Les sanctions américaines contre des bourses telles que Garantex compliquent la situation pour les partenaires commerciaux étrangers. Par exemple, les outils AML doivent être utilisés pour garantir qu’aucune pièce « sale » (« contaminée ») ne soit acquise et ne finisse sur les bourses occidentales. Il est cependant difficile d’éviter les sanctions occidentales qui pénalisent ceux qui souhaitent mettre en sécurité des fonds légaux. Il s’agit par exemple des exilés ou des citoyens russes vivant à l’étranger pour d’autres raisons.

Terreur contre son propre peuple

La prétendue légalisation de l’exploitation minière en Russie n’a rien à voir avec les « progrès en matière d’ouverture technologique » célébrés en partie par la communauté Bitcoin. Il s’agit là d’une pure propagande émanant des institutions russes formées à ce sujet, en particulier de Russia Today, le porte-parole des pays étrangers, qui trouve désormais des oreilles ouvertes dans de nombreux cercles occidentaux.
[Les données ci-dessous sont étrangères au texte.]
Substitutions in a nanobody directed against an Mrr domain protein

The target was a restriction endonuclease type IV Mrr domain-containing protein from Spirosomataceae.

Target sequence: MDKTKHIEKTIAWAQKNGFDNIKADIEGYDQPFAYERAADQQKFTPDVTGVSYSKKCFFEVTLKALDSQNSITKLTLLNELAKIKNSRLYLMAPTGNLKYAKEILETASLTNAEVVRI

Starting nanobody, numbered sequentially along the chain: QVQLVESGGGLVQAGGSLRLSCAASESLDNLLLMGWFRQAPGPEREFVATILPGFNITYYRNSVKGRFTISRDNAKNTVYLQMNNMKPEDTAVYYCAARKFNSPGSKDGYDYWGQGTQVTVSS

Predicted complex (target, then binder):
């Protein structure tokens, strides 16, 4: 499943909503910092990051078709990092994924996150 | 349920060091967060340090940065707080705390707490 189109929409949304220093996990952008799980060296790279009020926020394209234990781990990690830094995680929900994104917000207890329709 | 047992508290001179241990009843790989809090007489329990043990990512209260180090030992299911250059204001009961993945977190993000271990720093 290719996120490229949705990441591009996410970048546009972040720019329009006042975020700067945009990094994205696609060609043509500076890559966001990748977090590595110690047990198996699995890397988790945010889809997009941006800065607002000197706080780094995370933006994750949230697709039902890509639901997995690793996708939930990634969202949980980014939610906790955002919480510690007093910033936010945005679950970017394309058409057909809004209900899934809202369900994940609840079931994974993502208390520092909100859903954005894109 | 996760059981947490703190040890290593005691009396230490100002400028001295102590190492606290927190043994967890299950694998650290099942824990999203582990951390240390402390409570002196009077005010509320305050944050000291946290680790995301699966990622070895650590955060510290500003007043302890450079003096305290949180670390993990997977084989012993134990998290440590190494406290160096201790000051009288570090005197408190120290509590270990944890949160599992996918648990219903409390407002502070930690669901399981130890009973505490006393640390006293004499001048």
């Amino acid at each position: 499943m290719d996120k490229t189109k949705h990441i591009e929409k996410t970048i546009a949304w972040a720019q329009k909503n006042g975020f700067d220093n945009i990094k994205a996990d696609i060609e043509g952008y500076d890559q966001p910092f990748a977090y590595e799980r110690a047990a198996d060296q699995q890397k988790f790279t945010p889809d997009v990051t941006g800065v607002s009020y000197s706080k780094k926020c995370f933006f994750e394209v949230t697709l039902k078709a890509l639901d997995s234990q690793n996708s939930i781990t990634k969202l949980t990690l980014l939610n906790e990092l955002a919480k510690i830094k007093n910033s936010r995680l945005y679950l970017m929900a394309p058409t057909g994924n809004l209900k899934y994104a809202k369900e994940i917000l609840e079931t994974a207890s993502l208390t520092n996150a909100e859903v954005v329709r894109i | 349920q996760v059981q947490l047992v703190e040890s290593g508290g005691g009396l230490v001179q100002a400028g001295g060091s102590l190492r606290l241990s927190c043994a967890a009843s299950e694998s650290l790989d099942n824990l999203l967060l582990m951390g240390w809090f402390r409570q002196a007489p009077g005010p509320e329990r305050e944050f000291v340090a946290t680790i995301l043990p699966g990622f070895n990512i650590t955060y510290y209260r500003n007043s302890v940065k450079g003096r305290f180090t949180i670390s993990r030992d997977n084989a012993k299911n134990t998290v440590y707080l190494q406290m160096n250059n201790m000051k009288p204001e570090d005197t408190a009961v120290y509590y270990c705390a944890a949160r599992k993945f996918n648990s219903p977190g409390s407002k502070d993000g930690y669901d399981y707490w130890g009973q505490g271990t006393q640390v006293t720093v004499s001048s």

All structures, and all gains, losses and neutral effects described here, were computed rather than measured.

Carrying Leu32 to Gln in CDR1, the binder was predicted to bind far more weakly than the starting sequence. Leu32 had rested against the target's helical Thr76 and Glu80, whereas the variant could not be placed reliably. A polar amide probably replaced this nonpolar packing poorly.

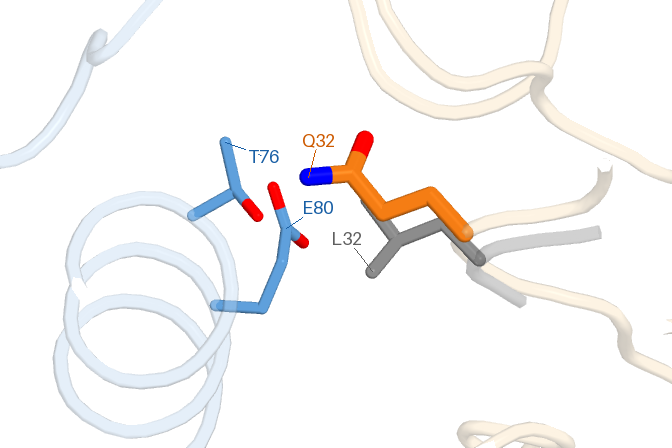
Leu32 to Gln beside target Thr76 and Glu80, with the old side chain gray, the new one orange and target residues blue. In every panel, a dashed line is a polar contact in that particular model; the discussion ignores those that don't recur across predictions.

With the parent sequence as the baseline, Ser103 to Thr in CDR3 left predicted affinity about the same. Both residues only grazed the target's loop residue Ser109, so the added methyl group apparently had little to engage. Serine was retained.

Avec ce sujet, vous arrivez rapidement à un sujet beaucoup plus vaste. À savoir le fait que les Allemands ordinaires n’ont pratiquement aucune idée des conditions défavorables dans lesquelles vivent la plupart des Russes dans leur propre pays, composé de plus de 190 groupes ethniques et nationalités, avec un noyau d’environ 77 % de citoyens d’origine russe. Dans ce pays, le « savoir » est souvent remplacé par la « romantisation », qui recherche un lien métaphysique avec la Russie plutôt qu’avec les réalités.

Seuls quelques Allemands savent à quel point la Russie a institutionnalisé la terreur contre son propre peuple depuis l’ère Poutine. En quinze ans, tous les droits démocratiques (humains) des citoyens ont été pratiquement abolis, la séparation des pouvoirs a été effectivement abolie et l’anarchie et l’arbitraire sont devenus la norme.
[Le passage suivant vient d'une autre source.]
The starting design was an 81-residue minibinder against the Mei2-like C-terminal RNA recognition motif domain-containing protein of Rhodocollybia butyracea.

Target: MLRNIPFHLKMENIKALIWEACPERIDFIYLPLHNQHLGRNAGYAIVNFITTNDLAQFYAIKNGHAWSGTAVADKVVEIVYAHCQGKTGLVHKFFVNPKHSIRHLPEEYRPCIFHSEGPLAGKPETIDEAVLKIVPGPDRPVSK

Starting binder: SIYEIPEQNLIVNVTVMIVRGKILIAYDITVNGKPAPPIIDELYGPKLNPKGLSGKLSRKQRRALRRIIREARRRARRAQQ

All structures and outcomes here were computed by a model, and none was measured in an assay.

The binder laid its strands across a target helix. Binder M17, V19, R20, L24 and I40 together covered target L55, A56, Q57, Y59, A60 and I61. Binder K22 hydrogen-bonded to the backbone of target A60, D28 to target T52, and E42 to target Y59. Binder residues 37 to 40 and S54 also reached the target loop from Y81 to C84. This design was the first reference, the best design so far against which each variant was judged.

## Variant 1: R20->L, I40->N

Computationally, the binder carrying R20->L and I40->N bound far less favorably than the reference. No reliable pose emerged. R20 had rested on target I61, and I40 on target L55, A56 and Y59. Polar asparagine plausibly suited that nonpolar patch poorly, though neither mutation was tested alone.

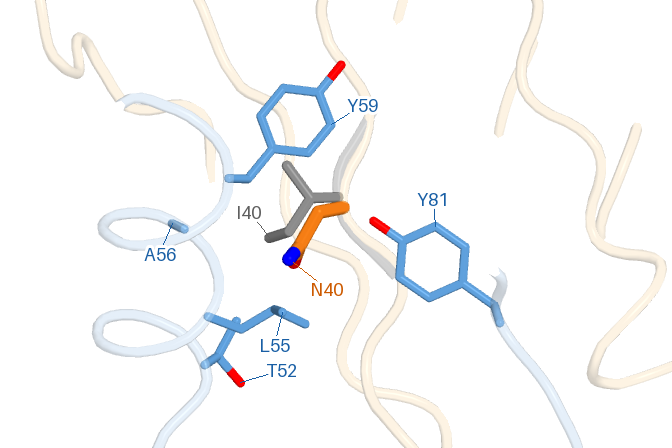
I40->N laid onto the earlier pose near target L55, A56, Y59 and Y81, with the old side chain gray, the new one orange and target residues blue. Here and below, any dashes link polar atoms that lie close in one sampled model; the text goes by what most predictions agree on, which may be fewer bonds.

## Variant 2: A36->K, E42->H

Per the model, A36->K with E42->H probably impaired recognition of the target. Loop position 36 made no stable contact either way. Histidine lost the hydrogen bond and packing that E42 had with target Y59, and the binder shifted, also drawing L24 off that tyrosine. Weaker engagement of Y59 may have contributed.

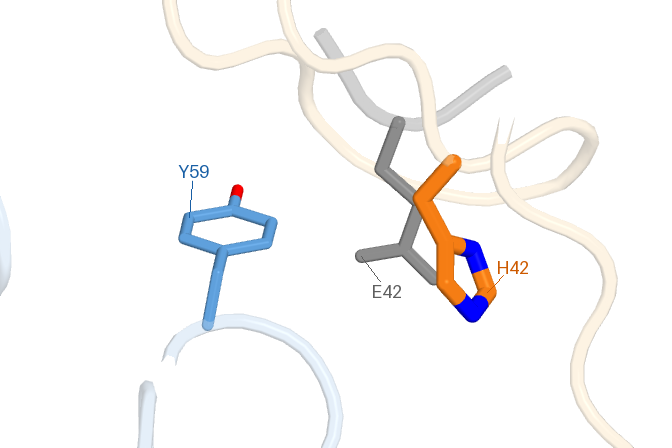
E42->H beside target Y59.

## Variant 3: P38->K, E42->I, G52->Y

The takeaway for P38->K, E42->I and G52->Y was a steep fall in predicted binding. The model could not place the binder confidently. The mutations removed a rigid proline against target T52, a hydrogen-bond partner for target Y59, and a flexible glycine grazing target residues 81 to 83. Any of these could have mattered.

De nombreux Allemands, mais aussi des sympathisants d'autres nationalités, ne veulent pas y croire et sont trop heureux de se laisser prendre aux divers instruments de propagande du gouvernement russe. Avec leur évaluation irrationnelle de la guerre d’agression russe, des partis comme l’AfD et l’« Alliance Sarah Wagenknecht » (BSW) apparaissent comme des hommes de main volontaires du régime de Poutine.

Quiconque pense réellement pouvoir trouver un allié dans cet État n’a rien à voir avec Bitcoin et ses valeurs.